▶ Items listed in a dataset
-- Opening Marker --

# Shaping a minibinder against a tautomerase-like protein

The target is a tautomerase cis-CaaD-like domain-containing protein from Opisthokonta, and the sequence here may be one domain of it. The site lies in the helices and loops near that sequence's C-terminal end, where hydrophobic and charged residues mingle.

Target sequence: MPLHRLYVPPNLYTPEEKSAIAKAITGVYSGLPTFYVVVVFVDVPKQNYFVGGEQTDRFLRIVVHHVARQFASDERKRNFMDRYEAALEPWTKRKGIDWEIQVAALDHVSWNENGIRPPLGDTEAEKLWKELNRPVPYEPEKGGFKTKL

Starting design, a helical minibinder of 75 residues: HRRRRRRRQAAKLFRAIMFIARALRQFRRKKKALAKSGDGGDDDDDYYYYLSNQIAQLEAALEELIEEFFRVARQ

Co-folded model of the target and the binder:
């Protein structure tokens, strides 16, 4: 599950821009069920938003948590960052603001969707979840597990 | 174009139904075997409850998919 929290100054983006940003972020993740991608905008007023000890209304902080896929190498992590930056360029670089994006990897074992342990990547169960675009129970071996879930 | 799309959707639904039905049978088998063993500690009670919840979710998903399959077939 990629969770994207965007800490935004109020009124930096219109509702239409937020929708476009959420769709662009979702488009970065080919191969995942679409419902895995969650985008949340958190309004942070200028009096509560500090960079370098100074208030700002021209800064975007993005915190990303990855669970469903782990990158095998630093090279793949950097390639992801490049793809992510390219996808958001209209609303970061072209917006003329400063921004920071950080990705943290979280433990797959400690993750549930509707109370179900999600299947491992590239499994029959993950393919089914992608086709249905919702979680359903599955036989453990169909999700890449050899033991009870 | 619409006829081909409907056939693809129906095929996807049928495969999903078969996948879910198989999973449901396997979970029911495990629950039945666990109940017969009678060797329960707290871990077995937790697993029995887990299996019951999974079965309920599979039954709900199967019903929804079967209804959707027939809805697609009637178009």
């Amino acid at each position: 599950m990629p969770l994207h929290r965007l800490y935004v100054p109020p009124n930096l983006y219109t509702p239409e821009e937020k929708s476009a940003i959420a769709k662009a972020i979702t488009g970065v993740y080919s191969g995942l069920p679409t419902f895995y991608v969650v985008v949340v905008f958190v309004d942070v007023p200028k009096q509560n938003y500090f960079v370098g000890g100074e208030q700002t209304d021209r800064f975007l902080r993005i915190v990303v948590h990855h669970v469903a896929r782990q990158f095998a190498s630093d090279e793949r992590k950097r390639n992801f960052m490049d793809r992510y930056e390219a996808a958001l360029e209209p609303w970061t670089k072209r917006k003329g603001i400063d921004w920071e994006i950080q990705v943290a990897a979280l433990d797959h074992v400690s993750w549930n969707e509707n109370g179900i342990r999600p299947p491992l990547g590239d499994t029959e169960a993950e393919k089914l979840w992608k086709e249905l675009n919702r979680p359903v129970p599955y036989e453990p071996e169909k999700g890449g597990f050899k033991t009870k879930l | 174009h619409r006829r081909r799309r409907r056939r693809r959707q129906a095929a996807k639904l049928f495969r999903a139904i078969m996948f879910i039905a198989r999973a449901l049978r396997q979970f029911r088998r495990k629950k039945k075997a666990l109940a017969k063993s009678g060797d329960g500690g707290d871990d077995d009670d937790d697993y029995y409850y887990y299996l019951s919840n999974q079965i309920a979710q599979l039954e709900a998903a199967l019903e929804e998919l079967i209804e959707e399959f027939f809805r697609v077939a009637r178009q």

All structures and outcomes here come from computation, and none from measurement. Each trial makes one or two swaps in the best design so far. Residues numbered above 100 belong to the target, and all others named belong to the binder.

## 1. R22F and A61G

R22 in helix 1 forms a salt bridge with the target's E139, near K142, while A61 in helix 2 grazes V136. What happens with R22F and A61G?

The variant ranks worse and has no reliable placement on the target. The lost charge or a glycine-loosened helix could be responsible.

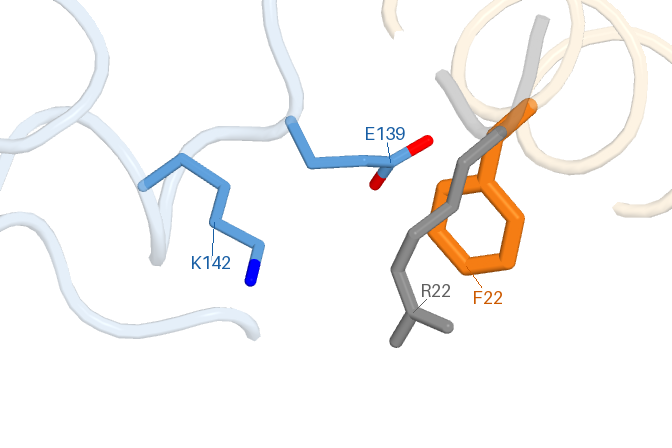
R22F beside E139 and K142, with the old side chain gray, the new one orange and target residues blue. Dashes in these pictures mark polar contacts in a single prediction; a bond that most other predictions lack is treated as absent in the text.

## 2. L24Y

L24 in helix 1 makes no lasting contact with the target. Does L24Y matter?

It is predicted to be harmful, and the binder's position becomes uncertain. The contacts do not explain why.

-- Closing Marker --
-- Opening Marker --

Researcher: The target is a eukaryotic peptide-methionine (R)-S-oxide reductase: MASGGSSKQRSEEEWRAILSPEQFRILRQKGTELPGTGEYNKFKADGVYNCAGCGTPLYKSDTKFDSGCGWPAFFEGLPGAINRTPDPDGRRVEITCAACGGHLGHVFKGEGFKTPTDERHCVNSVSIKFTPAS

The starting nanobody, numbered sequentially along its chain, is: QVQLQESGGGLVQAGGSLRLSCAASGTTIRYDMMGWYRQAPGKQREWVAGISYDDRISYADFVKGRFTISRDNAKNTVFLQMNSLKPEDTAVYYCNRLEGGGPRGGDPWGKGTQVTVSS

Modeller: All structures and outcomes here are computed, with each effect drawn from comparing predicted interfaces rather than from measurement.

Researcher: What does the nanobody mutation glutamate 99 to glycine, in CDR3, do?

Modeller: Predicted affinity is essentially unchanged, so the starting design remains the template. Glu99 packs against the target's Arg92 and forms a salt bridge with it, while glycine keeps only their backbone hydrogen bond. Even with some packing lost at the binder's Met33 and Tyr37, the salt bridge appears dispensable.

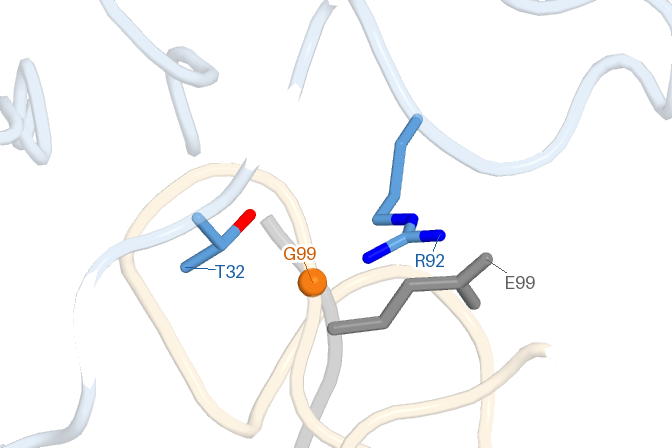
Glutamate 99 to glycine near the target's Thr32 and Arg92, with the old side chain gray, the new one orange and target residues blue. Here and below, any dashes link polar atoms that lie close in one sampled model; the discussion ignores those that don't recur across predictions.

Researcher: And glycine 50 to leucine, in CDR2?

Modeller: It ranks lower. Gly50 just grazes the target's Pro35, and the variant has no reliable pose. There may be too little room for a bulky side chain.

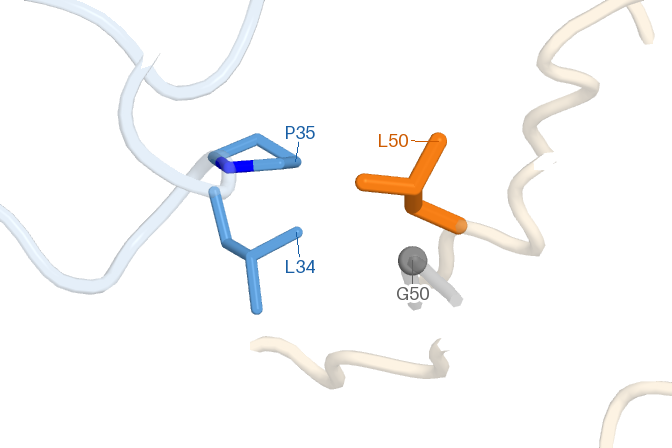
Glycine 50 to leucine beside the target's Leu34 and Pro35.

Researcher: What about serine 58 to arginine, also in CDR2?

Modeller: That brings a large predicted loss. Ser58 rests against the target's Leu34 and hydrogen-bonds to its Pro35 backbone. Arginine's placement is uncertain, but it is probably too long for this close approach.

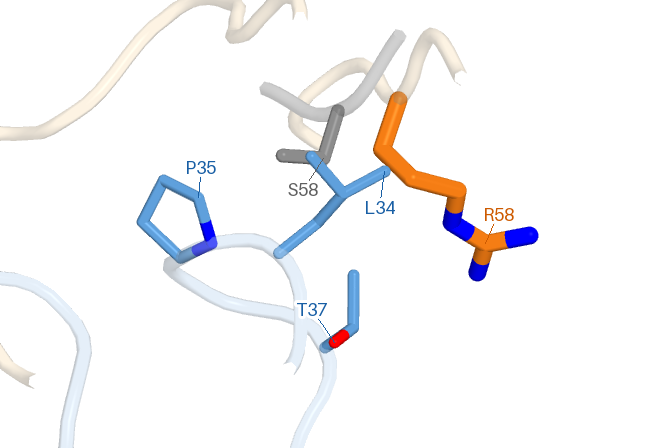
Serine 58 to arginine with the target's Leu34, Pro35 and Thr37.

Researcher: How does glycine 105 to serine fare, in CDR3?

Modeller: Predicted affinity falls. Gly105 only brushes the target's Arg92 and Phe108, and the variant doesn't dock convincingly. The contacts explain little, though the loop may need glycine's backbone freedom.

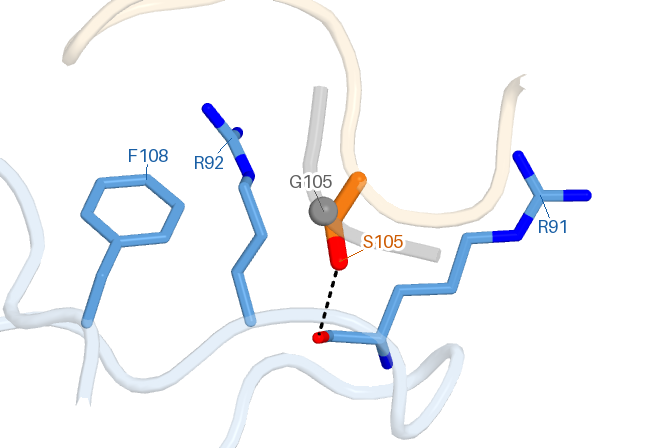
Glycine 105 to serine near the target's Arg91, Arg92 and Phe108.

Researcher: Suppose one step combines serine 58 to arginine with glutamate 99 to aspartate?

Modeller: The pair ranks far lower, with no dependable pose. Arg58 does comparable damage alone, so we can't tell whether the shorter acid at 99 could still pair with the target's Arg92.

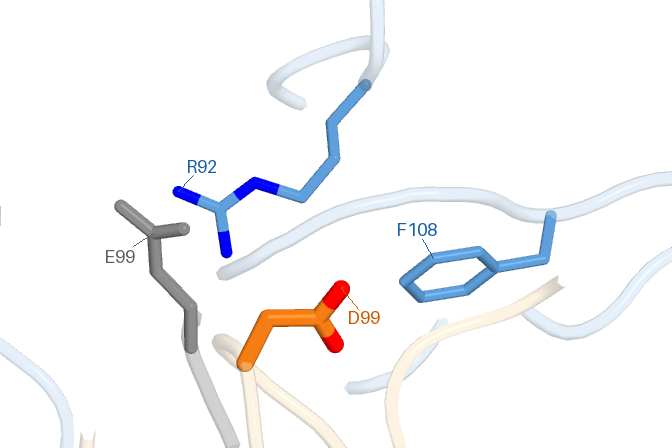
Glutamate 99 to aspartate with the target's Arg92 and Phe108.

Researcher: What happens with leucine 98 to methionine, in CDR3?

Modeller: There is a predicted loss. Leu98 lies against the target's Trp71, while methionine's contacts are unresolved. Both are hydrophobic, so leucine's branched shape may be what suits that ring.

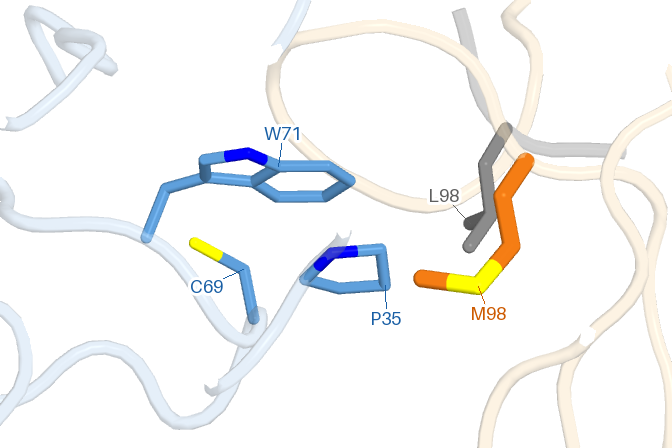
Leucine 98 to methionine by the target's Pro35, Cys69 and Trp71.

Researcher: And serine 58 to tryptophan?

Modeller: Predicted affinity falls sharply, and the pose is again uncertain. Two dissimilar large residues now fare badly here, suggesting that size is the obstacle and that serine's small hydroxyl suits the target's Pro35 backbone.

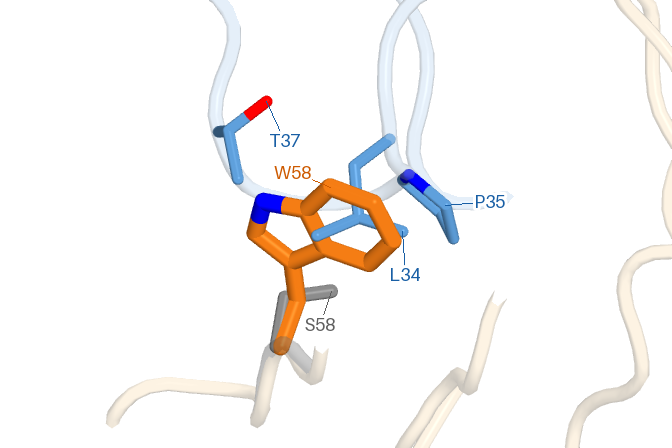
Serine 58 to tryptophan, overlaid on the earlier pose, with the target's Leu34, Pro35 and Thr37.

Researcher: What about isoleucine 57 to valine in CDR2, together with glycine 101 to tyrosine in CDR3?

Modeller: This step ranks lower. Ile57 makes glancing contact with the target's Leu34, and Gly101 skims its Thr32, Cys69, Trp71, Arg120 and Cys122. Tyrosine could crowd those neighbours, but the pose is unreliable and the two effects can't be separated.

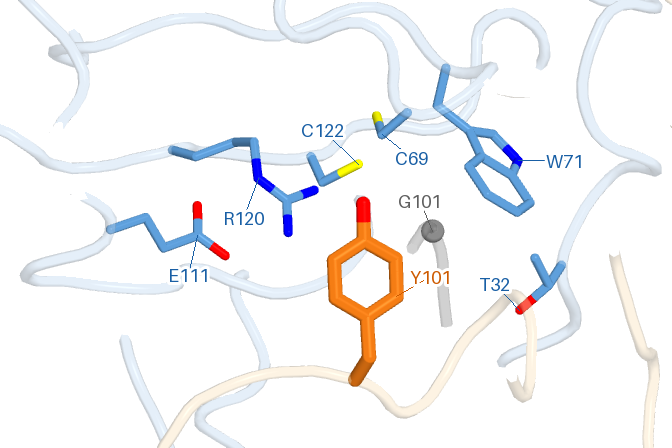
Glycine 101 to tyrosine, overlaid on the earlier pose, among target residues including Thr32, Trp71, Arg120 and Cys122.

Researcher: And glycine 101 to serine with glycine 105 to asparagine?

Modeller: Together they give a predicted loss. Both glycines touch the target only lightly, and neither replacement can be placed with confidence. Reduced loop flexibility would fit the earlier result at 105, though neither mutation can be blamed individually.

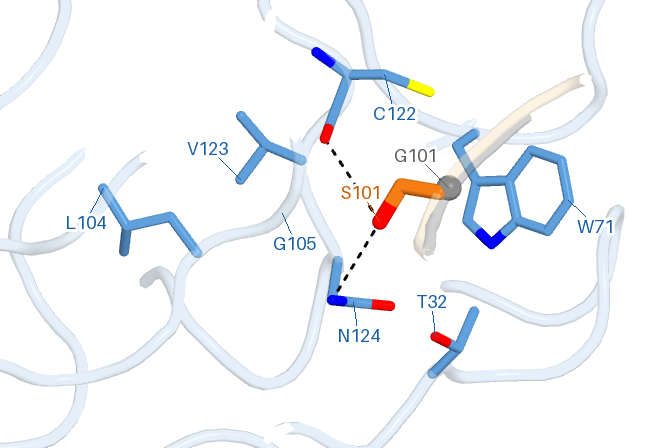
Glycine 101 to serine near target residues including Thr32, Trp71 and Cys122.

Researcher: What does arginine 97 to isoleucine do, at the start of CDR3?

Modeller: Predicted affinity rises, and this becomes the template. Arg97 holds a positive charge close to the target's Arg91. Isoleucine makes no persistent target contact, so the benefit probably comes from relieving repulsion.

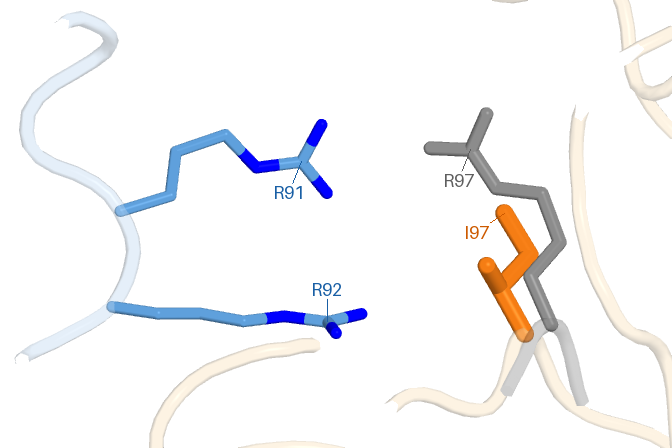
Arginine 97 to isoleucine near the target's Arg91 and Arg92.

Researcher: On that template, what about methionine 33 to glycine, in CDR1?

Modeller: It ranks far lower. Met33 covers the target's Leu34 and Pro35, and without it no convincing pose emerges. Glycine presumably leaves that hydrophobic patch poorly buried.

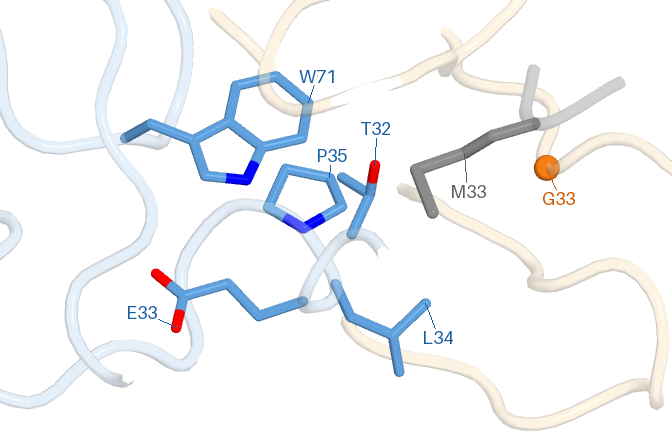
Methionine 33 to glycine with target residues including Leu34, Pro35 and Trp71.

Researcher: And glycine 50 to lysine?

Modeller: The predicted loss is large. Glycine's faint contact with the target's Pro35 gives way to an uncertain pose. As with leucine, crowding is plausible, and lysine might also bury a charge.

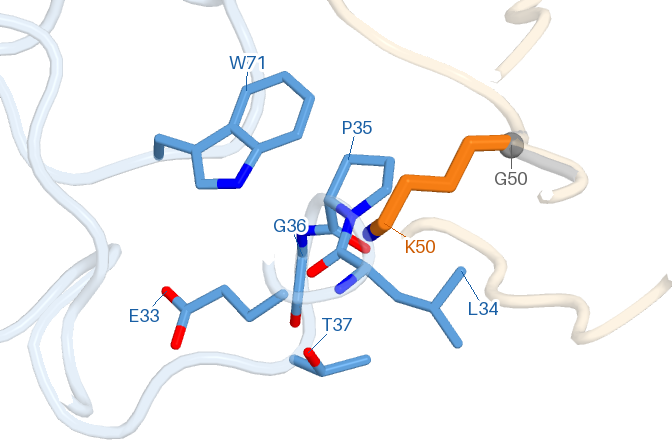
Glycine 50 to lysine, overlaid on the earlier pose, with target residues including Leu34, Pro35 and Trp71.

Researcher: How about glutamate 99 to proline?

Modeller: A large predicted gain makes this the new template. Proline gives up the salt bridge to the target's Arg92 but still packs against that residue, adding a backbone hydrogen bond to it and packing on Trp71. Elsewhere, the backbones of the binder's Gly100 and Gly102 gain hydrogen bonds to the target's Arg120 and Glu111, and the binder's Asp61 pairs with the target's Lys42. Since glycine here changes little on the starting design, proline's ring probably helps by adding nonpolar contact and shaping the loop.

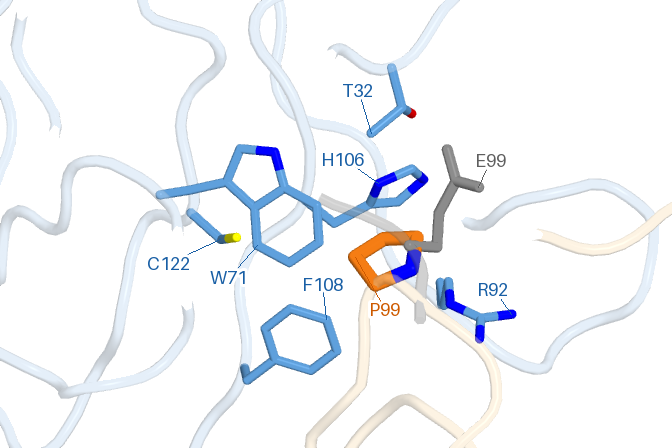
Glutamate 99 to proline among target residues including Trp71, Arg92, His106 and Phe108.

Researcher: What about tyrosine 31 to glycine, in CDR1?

-- Closing Marker --

▶ TASK DESCRIPTION
The copy should hold exactly the lines above from the one with "Glutamate 99 to glycine near" through the one with "Leucine 98 to methionine by", both ends counted, and no pictures at all.

▶ WRITTEN RESPONSE
Glutamate 99 to glycine near the target's Thr32 and Arg92, with the old side chain gray, the new one orange and target residues blue. Here and below, any dashes link polar atoms that lie close in one sampled model; the discussion ignores those that don't recur across predictions.

Researcher: And glycine 50 to leucine, in CDR2?

Modeller: It ranks lower. Gly50 just grazes the target's Pro35, and the variant has no reliable pose. There may be too little room for a bulky side chain.

Glycine 50 to leucine beside the target's Leu34 and Pro35.

Researcher: What about serine 58 to arginine, also in CDR2?

Modeller: That brings a large predicted loss. Ser58 rests against the target's Leu34 and hydrogen-bonds to its Pro35 backbone. Arginine's placement is uncertain, but it is probably too long for this close approach.

Serine 58 to arginine with the target's Leu34, Pro35 and Thr37.

Researcher: How does glycine 105 to serine fare, in CDR3?

Modeller: Predicted affinity falls. Gly105 only brushes the target's Arg92 and Phe108, and the variant doesn't dock convincingly. The contacts explain little, though the loop may need glycine's backbone freedom.

Glycine 105 to serine near the target's Arg91, Arg92 and Phe108.

Researcher: Suppose one step combines serine 58 to arginine with glutamate 99 to aspartate?

Modeller: The pair ranks far lower, with no dependable pose. Arg58 does comparable damage alone, so we can't tell whether the shorter acid at 99 could still pair with the target's Arg92.

Glutamate 99 to aspartate with the target's Arg92 and Phe108.

Researcher: What happens with leucine 98 to methionine, in CDR3?

Modeller: There is a predicted loss. Leu98 lies against the target's Trp71, while methionine's contacts are unresolved. Both are hydrophobic, so leucine's branched shape may be what suits that ring.

Leucine 98 to methionine by the target's Pro35, Cys69 and Trp71.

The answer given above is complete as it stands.